EIP-1559 will destroy ETH as transaction fees, i.e., this part of ETH will be removed from the total circulation, and the destruction of ETH means that the scarcity of ETH increases.

The POS mechanism of ETH 2.0 and EIP-1559 will give Ether more value storage properties.

Finally, back to the original question, can Ether surpass Bitcoin?

My personal opinion is that Ether will get more value recognition and achieve value addition in the future, but it still cannot shake Bitcoin’s position in this cycle, and there is a theoretical possibility in the next cycle.

In terms of funding sources, bitcoin as well as dogcoin are both absorbing the big flood from the fiat world directly, while ethereum’s inflow is still more bitcoin’s funding spillover.

On a competitive level, Bitcoin has no rivals within the circuit, while Ether faces more challenges.

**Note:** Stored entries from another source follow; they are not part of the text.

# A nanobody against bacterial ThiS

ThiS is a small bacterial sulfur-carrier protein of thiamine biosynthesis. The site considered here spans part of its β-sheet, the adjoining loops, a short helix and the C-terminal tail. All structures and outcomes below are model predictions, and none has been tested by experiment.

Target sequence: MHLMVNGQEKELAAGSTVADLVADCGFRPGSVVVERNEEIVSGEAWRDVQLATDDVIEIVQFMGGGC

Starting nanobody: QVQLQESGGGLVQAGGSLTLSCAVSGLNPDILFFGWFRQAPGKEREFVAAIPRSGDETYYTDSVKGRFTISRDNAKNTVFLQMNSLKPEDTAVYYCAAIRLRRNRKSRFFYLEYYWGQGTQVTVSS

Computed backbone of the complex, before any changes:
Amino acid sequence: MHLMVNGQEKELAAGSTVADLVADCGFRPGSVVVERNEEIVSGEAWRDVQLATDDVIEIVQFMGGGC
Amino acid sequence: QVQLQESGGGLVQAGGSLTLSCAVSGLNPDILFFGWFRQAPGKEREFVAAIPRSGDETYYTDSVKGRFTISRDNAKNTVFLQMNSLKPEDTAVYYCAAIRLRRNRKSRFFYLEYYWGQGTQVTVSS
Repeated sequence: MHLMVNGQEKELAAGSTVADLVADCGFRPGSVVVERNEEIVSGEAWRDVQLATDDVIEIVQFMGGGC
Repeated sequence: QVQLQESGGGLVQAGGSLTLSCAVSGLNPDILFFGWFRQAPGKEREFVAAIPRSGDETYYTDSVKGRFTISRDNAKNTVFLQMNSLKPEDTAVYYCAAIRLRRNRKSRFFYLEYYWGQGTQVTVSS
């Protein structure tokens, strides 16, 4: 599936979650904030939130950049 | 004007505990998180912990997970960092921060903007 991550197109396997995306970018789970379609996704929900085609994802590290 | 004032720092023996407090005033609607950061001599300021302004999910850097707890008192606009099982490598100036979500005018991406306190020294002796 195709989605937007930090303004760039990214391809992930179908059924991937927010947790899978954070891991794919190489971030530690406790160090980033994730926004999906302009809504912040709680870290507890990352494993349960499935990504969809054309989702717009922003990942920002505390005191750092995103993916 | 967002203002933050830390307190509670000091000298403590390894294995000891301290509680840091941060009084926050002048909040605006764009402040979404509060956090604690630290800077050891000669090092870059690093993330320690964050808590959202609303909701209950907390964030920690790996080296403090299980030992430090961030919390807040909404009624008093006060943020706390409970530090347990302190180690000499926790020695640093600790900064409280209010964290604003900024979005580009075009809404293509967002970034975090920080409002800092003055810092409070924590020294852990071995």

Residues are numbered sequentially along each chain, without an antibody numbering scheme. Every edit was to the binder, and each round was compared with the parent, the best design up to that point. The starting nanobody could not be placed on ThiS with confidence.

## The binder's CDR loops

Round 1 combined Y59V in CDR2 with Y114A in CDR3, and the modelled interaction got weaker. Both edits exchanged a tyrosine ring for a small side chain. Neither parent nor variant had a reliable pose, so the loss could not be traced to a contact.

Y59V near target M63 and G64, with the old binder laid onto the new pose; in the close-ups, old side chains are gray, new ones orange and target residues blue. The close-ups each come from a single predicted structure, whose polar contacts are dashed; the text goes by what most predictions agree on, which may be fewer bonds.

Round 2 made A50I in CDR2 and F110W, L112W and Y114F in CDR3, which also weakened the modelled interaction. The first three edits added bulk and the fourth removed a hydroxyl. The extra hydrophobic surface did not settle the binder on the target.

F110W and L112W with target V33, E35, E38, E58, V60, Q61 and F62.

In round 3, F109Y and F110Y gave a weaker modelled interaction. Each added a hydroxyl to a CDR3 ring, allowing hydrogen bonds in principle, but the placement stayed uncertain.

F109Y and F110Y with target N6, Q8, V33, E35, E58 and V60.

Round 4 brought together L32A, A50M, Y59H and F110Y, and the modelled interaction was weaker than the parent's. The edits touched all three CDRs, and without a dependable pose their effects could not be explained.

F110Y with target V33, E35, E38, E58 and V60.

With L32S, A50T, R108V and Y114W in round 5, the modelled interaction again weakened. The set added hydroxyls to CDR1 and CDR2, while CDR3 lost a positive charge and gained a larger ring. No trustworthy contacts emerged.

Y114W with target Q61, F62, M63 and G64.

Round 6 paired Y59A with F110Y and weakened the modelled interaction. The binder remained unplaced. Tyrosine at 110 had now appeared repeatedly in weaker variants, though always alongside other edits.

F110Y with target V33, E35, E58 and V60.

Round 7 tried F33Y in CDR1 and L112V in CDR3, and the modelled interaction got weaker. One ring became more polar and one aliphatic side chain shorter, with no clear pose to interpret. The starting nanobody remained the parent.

Just as Ether wants to challenge Bitcoin, other old and new public chains are also challenging Ether. Exchange side chains such as BSCHECO and new public chains such as SolanaNearAvalanche are absorbing Ether’s money and users.

Ether needs to work very hard to beat the competition first, while Bitcoin, on the other hand, just needs to lie back and welcome the collapsing fiat world to actively embrace it.

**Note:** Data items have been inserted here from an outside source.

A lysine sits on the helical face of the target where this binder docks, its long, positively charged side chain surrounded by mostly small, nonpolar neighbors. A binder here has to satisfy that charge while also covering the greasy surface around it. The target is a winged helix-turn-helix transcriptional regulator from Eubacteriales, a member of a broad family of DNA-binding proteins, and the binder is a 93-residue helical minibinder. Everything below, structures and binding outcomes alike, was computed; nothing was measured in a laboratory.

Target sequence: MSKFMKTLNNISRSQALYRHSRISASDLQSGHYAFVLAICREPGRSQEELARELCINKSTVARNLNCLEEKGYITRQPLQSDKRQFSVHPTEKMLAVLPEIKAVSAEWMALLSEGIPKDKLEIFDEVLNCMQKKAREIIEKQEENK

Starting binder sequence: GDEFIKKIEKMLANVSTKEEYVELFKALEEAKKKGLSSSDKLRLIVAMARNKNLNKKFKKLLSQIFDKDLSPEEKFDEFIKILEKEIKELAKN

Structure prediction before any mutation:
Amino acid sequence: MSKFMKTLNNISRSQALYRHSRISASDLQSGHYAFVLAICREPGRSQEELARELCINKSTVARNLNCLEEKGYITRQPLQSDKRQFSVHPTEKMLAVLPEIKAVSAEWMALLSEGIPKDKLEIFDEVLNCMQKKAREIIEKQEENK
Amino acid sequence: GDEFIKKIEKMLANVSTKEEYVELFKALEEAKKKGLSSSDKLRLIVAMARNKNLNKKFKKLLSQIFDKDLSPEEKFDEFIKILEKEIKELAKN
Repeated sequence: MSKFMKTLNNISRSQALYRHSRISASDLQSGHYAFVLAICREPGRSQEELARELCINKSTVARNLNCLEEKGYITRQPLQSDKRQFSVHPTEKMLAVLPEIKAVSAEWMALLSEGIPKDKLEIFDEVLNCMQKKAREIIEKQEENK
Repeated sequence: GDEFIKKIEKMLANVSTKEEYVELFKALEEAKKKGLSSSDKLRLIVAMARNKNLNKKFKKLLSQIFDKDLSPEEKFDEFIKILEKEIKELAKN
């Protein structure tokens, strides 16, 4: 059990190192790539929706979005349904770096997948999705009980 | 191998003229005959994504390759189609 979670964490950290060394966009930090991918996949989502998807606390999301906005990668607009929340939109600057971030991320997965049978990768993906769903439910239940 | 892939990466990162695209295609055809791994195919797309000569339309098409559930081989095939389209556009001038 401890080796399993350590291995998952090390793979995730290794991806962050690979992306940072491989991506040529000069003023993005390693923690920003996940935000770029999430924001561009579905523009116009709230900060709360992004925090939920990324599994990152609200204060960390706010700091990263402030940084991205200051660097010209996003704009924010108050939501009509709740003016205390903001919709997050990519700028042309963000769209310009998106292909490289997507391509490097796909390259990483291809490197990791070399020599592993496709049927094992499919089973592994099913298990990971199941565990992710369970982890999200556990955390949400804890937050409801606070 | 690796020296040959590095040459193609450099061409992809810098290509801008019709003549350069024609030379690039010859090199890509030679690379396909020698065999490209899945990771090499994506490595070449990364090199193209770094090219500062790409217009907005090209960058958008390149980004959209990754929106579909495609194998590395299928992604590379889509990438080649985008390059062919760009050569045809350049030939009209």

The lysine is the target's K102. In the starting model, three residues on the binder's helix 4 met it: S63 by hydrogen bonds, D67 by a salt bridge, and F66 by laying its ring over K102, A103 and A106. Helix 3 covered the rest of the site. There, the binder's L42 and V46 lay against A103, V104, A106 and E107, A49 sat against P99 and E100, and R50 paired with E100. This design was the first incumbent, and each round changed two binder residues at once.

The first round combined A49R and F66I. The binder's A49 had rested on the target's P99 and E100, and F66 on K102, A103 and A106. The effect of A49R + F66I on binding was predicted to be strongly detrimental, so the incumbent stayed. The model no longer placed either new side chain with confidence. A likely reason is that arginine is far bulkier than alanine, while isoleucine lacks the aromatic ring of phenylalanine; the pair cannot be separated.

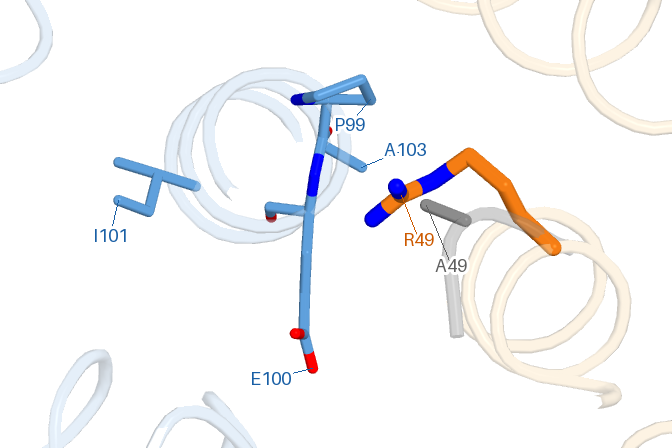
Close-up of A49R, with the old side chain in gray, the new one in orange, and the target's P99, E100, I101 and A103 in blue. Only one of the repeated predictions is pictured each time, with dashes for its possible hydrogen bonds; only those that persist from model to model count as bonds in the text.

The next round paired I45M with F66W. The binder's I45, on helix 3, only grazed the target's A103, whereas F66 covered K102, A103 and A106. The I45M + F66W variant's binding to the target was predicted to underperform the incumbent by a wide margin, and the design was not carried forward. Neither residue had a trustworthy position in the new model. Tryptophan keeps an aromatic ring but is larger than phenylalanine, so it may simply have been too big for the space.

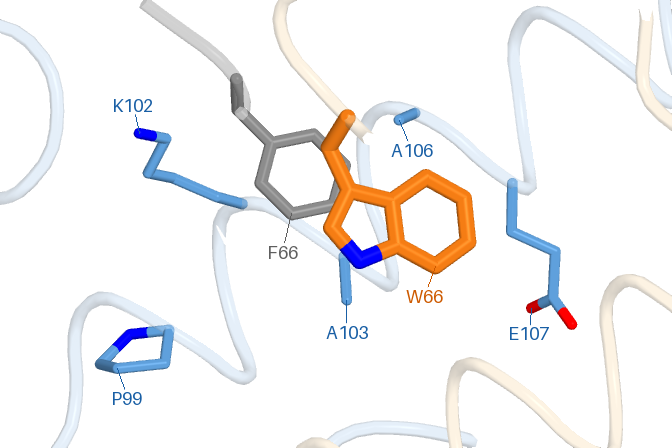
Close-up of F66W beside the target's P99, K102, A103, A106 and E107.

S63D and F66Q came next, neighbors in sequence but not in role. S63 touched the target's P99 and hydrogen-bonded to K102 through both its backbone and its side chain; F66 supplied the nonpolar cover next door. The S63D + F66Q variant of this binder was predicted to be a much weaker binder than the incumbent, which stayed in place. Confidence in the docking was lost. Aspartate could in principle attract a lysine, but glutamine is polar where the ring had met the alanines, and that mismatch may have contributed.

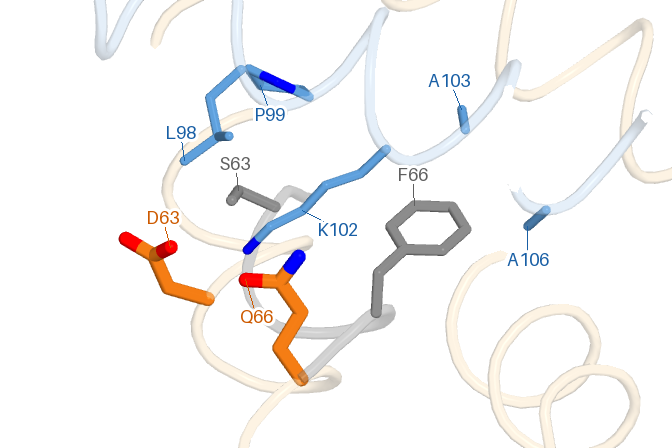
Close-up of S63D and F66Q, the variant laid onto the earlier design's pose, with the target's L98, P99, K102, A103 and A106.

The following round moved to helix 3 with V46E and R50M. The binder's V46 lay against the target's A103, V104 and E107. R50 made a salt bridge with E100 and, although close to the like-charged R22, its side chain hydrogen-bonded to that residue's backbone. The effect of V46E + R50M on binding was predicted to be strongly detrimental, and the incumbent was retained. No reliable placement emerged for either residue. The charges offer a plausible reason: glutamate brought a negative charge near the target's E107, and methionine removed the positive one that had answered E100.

Ether’s success comes from being proactive, Bitcoin’s success comes from being reactive, which requires Ether to keep improving and not make fatal mistakes.

But I still look forward to the day when Ether goes head-to-head with Bitcoin and directly wrenches its hand, so I will not sell ETH until at least 2024.

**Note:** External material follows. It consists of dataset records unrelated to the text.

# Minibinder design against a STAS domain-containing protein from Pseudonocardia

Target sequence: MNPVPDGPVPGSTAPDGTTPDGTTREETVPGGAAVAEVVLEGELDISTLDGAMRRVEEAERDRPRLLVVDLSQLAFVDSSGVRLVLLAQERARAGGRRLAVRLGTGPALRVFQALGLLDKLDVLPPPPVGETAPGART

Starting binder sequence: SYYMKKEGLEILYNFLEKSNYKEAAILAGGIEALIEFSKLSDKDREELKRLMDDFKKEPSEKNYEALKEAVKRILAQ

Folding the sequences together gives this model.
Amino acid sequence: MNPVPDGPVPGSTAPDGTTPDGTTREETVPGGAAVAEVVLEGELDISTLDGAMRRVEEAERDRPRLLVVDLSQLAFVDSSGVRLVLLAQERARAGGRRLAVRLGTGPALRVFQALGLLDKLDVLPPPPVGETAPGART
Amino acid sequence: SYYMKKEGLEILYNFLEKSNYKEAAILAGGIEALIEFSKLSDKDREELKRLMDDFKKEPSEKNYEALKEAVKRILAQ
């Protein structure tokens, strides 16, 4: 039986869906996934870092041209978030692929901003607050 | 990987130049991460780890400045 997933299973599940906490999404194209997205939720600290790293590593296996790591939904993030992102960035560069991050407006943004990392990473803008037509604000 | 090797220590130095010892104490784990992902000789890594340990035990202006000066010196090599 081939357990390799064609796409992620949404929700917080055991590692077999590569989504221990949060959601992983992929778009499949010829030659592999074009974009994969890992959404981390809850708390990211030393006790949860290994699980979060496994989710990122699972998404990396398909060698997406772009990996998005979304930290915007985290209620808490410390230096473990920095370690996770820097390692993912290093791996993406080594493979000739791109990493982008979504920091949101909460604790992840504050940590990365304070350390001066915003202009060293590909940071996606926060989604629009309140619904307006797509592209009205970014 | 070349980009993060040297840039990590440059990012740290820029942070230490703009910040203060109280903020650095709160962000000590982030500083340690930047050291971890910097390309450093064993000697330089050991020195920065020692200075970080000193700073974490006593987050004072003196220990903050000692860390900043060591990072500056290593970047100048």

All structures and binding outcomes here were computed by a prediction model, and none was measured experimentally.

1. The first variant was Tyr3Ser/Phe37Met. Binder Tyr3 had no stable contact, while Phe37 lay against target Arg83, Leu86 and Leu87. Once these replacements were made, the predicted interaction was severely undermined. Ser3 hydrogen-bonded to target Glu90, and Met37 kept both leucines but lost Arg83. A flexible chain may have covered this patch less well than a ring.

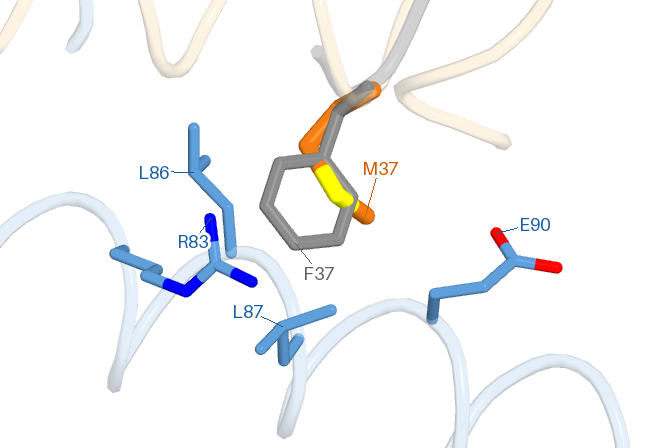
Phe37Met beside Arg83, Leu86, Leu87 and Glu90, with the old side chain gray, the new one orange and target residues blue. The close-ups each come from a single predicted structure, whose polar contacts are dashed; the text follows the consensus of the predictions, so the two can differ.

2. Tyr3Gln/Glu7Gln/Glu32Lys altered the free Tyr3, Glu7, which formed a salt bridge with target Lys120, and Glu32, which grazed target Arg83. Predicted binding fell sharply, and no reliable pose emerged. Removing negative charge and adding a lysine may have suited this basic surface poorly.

What is the difference between a coin without a dream, and a salted fish? Only then, the blockchain world is more exciting, isn’t it?


Staking, everything you need to know: part III

Ether: A New Model for Money

Posted by:CoinYuppie,Reprinted with attribution to:
Coinyuppie is an open information publishing platform, all information provided is not related to the views and positions of coinyuppie, and does not constitute any investment and financial advice. Users are expected to carefully screen and prevent risks.